• PROBLEM DETAILS:
Each line of the listing below that includes "blue" should be reported.

• DATA FOR REVIEW:

Segment Open

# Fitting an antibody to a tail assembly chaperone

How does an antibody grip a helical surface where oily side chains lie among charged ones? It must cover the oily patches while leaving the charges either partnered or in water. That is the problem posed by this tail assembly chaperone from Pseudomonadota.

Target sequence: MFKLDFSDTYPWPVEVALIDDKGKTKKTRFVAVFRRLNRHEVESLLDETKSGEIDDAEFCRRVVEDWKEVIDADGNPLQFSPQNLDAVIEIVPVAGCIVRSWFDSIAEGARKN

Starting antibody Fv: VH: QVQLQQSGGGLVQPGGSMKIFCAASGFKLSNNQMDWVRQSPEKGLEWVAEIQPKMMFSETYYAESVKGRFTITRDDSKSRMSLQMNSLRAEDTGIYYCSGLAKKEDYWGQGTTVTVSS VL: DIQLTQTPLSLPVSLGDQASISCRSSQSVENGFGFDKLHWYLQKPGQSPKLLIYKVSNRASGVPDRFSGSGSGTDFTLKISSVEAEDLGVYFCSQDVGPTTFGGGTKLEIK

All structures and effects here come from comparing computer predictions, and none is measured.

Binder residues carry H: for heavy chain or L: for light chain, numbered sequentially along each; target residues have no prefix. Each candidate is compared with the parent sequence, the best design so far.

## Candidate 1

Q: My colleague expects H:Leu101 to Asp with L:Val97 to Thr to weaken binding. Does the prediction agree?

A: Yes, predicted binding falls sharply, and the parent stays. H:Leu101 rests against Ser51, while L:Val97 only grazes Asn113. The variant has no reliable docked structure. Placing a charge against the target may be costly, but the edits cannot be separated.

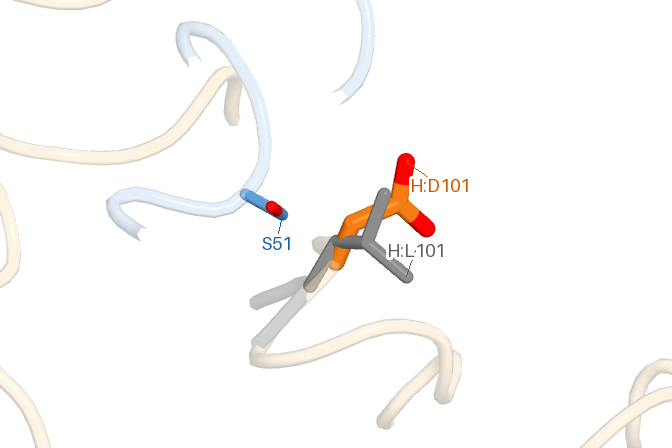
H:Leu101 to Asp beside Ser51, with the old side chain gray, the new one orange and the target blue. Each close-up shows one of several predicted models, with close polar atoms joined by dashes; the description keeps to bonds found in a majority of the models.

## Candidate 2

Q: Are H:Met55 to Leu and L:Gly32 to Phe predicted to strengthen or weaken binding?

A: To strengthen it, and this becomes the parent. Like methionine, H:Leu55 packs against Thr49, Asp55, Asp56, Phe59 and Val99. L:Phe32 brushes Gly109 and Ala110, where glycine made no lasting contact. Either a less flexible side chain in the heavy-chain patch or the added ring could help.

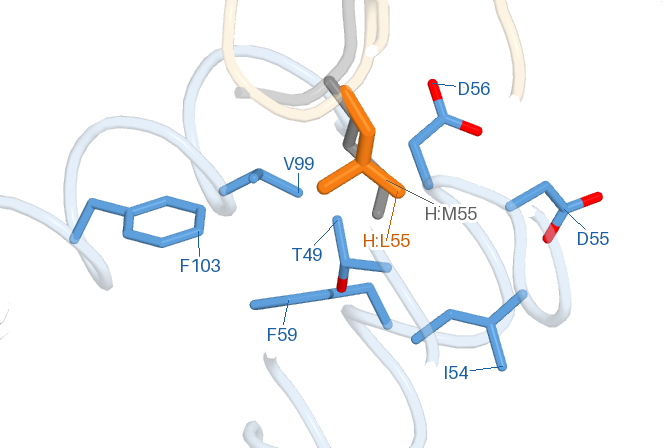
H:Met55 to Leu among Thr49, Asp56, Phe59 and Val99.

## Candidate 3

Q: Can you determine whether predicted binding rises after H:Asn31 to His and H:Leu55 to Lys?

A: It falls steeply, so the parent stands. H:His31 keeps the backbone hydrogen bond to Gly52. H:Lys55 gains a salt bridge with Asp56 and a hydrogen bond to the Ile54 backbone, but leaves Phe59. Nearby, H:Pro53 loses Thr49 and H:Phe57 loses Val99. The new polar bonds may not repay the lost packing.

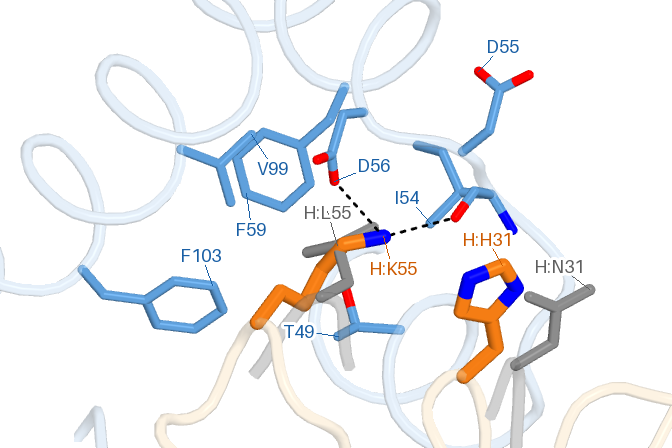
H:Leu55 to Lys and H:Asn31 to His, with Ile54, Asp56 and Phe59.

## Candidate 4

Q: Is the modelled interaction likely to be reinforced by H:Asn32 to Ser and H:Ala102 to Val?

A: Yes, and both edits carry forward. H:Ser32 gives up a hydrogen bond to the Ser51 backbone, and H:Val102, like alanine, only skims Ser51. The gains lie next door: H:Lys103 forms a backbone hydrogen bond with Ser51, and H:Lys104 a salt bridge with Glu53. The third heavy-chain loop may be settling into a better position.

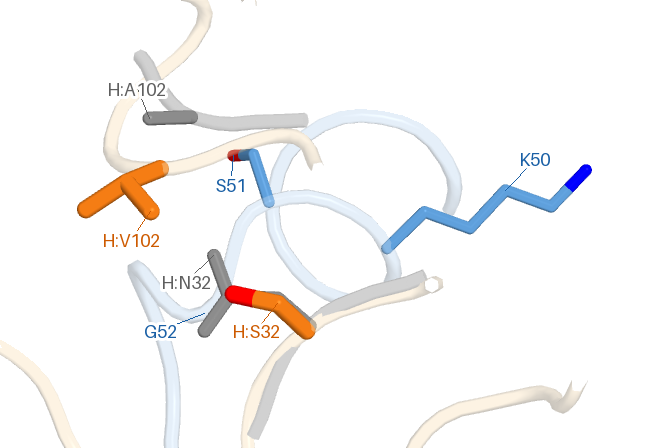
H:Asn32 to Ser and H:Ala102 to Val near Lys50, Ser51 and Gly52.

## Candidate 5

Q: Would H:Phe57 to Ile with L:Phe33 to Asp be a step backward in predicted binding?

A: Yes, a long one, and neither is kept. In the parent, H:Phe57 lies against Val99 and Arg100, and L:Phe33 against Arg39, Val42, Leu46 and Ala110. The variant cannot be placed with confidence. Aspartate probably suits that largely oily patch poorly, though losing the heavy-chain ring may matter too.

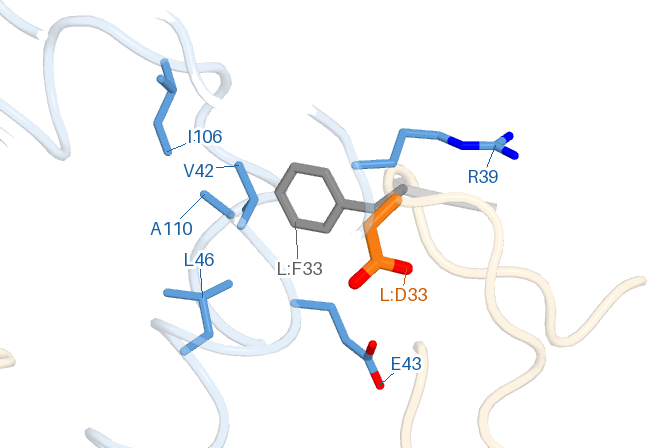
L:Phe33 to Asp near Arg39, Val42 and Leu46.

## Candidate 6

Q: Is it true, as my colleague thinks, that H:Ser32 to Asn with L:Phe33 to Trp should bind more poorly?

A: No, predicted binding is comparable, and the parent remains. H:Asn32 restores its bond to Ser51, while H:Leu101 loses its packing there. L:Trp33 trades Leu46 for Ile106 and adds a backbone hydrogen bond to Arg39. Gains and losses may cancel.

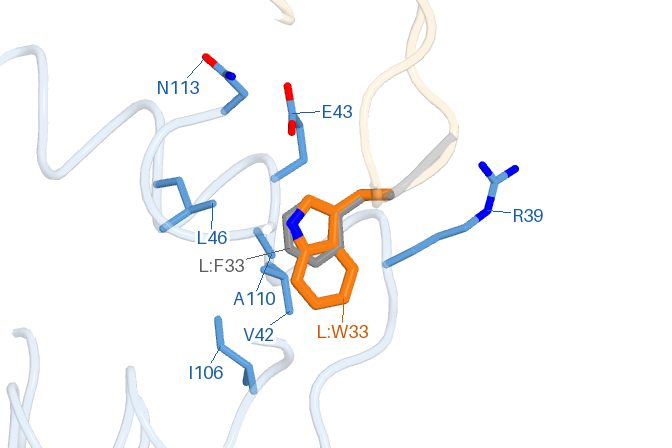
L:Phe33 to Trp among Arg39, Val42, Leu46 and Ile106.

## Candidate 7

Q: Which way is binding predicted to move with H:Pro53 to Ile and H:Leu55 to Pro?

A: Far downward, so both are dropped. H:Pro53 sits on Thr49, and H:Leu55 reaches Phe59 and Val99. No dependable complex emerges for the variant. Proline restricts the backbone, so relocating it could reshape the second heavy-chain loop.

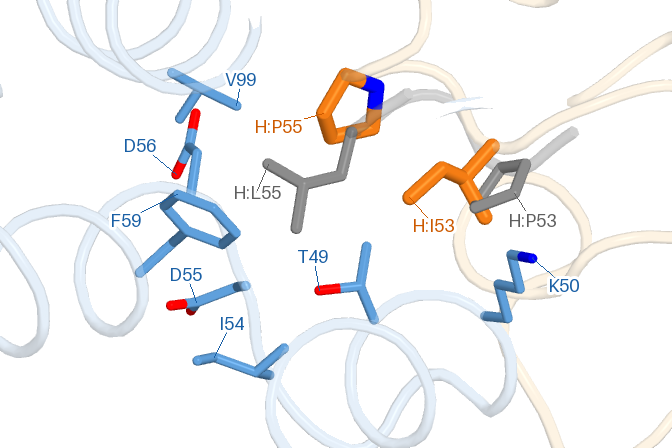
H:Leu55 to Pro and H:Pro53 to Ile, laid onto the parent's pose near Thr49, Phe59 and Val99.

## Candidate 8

Segment Closed
Segment Open

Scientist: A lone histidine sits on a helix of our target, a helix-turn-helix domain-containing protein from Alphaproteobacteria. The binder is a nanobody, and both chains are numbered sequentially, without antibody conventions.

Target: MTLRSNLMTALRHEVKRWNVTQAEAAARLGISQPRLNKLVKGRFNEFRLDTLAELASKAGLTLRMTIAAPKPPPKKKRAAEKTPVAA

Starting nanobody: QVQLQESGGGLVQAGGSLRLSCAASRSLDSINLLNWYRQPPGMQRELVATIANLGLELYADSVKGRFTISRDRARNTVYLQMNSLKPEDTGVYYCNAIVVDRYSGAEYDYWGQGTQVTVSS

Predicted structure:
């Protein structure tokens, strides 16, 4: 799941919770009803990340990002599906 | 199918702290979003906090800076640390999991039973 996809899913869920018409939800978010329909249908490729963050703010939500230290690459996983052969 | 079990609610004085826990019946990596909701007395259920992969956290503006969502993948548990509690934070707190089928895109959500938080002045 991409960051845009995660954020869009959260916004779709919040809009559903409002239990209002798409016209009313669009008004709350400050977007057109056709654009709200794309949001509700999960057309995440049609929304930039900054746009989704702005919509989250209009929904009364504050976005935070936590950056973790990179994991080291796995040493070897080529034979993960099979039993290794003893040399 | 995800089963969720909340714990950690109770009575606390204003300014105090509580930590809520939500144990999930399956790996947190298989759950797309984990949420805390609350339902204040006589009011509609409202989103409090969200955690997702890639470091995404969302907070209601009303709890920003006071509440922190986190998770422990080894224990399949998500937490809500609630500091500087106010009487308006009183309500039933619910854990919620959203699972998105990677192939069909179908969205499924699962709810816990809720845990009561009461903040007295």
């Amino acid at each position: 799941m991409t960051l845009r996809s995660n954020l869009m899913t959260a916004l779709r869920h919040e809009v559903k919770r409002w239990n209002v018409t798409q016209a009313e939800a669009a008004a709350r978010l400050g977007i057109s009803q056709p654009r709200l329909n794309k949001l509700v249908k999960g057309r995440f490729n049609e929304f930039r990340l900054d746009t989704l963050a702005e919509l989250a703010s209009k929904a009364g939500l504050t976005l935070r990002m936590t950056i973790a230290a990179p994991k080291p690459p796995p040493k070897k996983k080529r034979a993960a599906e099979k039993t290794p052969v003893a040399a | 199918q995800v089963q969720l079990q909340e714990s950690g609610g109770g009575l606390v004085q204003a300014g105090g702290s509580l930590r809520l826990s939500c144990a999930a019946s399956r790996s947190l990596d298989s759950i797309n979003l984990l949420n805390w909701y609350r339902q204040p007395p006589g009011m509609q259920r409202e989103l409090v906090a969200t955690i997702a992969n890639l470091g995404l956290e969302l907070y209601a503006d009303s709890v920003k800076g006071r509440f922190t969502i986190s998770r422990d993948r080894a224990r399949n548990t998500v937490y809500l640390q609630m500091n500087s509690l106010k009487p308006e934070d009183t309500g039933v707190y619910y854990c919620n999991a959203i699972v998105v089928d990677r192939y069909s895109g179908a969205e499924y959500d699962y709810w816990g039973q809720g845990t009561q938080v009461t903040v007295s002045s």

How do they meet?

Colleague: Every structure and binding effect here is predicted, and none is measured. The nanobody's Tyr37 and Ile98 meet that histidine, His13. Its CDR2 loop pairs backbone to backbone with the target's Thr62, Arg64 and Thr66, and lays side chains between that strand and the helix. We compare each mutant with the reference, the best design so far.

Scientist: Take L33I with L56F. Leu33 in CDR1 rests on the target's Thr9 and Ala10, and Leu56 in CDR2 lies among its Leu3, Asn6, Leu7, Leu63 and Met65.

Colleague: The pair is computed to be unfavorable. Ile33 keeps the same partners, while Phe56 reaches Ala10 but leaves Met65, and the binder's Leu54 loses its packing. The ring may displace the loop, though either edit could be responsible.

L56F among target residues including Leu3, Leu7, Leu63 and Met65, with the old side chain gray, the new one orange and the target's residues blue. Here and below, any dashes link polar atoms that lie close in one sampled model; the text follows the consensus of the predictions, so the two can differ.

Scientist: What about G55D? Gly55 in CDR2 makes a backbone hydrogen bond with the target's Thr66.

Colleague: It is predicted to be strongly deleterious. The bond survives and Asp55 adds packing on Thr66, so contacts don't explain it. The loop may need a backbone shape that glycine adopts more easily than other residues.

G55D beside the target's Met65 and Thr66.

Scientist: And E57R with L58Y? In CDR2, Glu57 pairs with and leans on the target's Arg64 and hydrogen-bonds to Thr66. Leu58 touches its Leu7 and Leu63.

Segment Closed

• TASK OUTPUT:
H:Leu101 to Asp beside Ser51, with the old side chain gray, the new one orange and the target blue. Each close-up shows one of several predicted models, with close polar atoms joined by dashes; the description keeps to bonds found in a majority of the models.
L56F among target residues including Leu3, Leu7, Leu63 and Met65, with the old side chain gray, the new one orange and the target's residues blue. Here and below, any dashes link polar atoms that lie close in one sampled model; the text follows the consensus of the predictions, so the two can differ.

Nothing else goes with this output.